How to complete this task: Print the records below exactly as they appear. Omit all pictures.

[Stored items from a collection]
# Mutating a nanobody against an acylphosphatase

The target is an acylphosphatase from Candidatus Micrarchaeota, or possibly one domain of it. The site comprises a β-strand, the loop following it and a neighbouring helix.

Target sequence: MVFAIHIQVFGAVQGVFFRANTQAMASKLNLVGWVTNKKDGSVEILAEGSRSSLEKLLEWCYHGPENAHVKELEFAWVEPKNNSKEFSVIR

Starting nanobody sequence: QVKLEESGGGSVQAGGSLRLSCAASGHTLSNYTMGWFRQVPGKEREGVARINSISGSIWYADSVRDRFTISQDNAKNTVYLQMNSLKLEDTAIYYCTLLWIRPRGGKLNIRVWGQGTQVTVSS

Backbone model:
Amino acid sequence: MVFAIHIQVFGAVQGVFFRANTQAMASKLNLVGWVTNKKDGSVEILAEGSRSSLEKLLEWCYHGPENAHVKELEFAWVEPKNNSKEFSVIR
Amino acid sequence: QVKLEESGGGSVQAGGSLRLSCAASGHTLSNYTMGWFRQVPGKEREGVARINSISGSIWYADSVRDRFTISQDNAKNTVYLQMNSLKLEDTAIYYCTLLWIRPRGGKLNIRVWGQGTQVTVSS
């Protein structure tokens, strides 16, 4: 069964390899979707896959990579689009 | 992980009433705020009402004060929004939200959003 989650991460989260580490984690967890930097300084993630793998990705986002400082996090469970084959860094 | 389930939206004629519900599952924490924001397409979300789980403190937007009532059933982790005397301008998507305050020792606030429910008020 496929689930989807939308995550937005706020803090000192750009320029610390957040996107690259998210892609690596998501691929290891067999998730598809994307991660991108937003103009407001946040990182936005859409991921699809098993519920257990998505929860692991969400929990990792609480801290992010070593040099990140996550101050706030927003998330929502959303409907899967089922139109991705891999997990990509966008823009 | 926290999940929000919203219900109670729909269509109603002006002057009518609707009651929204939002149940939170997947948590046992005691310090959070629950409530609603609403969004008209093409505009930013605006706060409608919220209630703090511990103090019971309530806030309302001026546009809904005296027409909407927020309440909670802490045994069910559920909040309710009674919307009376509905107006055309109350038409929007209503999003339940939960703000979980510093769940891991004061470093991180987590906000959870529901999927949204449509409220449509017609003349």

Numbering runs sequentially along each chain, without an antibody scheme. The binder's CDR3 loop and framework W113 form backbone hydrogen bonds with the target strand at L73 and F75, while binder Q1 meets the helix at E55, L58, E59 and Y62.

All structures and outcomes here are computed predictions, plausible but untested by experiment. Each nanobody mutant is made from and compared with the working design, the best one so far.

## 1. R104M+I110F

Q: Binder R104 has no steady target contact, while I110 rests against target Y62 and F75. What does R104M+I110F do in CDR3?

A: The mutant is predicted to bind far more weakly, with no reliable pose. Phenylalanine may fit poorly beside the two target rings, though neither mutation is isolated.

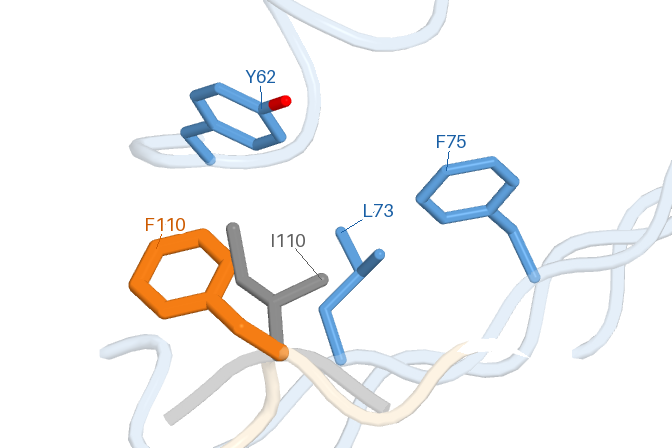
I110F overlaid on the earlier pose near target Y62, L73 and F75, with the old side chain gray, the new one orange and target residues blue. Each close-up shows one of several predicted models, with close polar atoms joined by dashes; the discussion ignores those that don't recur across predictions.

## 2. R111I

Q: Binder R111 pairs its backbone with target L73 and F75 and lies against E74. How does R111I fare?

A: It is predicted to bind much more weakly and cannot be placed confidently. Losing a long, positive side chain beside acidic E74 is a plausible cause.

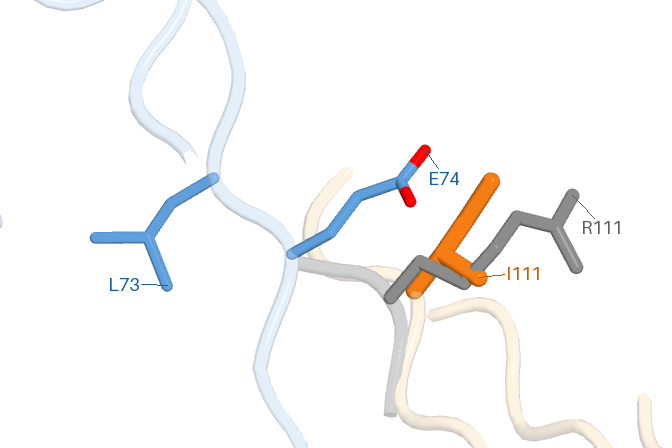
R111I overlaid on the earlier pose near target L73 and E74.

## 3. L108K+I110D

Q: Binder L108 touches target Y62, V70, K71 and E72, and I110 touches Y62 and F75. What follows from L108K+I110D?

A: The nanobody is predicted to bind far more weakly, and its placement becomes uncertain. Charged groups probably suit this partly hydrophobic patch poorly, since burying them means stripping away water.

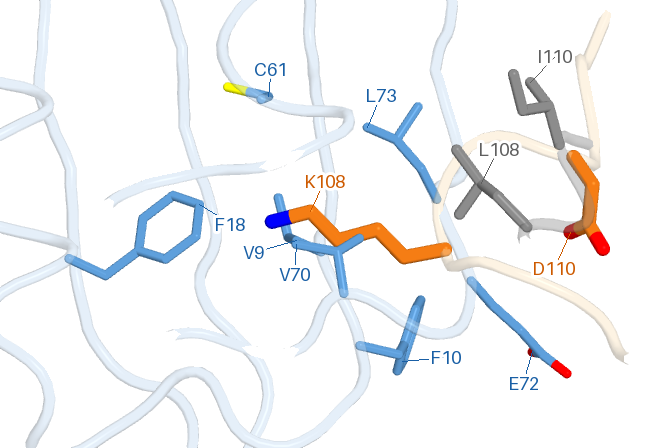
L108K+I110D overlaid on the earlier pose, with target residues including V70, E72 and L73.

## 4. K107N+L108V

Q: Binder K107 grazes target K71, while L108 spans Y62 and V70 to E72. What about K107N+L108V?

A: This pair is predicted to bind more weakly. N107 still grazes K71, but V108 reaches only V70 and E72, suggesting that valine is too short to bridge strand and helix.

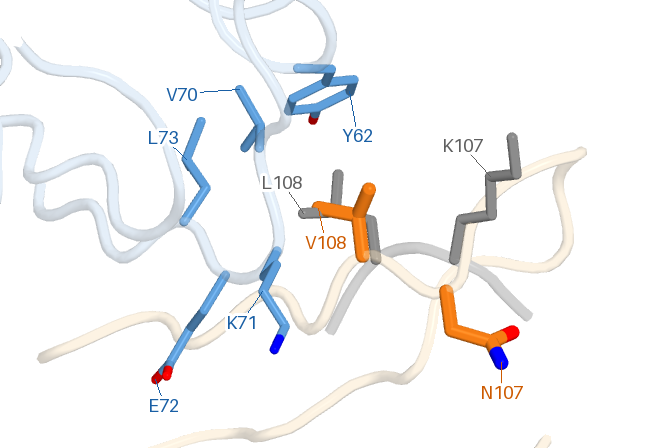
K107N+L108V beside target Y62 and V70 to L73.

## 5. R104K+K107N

Final answer:
# Mutating a nanobody against an acylphosphatase

The target is an acylphosphatase from Candidatus Micrarchaeota, or possibly one domain of it. The site comprises a β-strand, the loop following it and a neighbouring helix.

Target sequence: MVFAIHIQVFGAVQGVFFRANTQAMASKLNLVGWVTNKKDGSVEILAEGSRSSLEKLLEWCYHGPENAHVKELEFAWVEPKNNSKEFSVIR

Starting nanobody sequence: QVKLEESGGGSVQAGGSLRLSCAASGHTLSNYTMGWFRQVPGKEREGVARINSISGSIWYADSVRDRFTISQDNAKNTVYLQMNSLKLEDTAIYYCTLLWIRPRGGKLNIRVWGQGTQVTVSS

Backbone model:
Amino acid sequence: MVFAIHIQVFGAVQGVFFRANTQAMASKLNLVGWVTNKKDGSVEILAEGSRSSLEKLLEWCYHGPENAHVKELEFAWVEPKNNSKEFSVIR
Amino acid sequence: QVKLEESGGGSVQAGGSLRLSCAASGHTLSNYTMGWFRQVPGKEREGVARINSISGSIWYADSVRDRFTISQDNAKNTVYLQMNSLKLEDTAIYYCTLLWIRPRGGKLNIRVWGQGTQVTVSS
């Protein structure tokens, strides 16, 4: 069964390899979707896959990579689009 | 992980009433705020009402004060929004939200959003 989650991460989260580490984690967890930097300084993630793998990705986002400082996090469970084959860094 | 389930939206004629519900599952924490924001397409979300789980403190937007009532059933982790005397301008998507305050020792606030429910008020 496929689930989807939308995550937005706020803090000192750009320029610390957040996107690259998210892609690596998501691929290891067999998730598809994307991660991108937003103009407001946040990182936005859409991921699809098993519920257990998505929860692991969400929990990792609480801290992010070593040099990140996550101050706030927003998330929502959303409907899967089922139109991705891999997990990509966008823009 | 926290999940929000919203219900109670729909269509109603002006002057009518609707009651929204939002149940939170997947948590046992005691310090959070629950409530609603609403969004008209093409505009930013605006706060409608919220209630703090511990103090019971309530806030309302001026546009809904005296027409909407927020309440909670802490045994069910559920909040309710009674919307009376509905107006055309109350038409929007209503999003339940939960703000979980510093769940891991004061470093991180987590906000959870529901999927949204449509409220449509017609003349």

Numbering runs sequentially along each chain, without an antibody scheme. The binder's CDR3 loop and framework W113 form backbone hydrogen bonds with the target strand at L73 and F75, while binder Q1 meets the helix at E55, L58, E59 and Y62.

All structures and outcomes here are computed predictions, plausible but untested by experiment. Each nanobody mutant is made from and compared with the working design, the best one so far.

## 1. R104M+I110F

Q: Binder R104 has no steady target contact, while I110 rests against target Y62 and F75. What does R104M+I110F do in CDR3?

A: The mutant is predicted to bind far more weakly, with no reliable pose. Phenylalanine may fit poorly beside the two target rings, though neither mutation is isolated.

I110F overlaid on the earlier pose near target Y62, L73 and F75, with the old side chain gray, the new one orange and target residues blue. Each close-up shows one of several predicted models, with close polar atoms joined by dashes; the discussion ignores those that don't recur across predictions.

## 2. R111I

Q: Binder R111 pairs its backbone with target L73 and F75 and lies against E74. How does R111I fare?

A: It is predicted to bind much more weakly and cannot be placed confidently. Losing a long, positive side chain beside acidic E74 is a plausible cause.

R111I overlaid on the earlier pose near target L73 and E74.

## 3. L108K+I110D

Q: Binder L108 touches target Y62, V70, K71 and E72, and I110 touches Y62 and F75. What follows from L108K+I110D?

A: The nanobody is predicted to bind far more weakly, and its placement becomes uncertain. Charged groups probably suit this partly hydrophobic patch poorly, since burying them means stripping away water.

L108K+I110D overlaid on the earlier pose, with target residues including V70, E72 and L73.

## 4. K107N+L108V

Q: Binder K107 grazes target K71, while L108 spans Y62 and V70 to E72. What about K107N+L108V?

A: This pair is predicted to bind more weakly. N107 still grazes K71, but V108 reaches only V70 and E72, suggesting that valine is too short to bridge strand and helix.

K107N+L108V beside target Y62 and V70 to L73.

## 5. R104K+K107N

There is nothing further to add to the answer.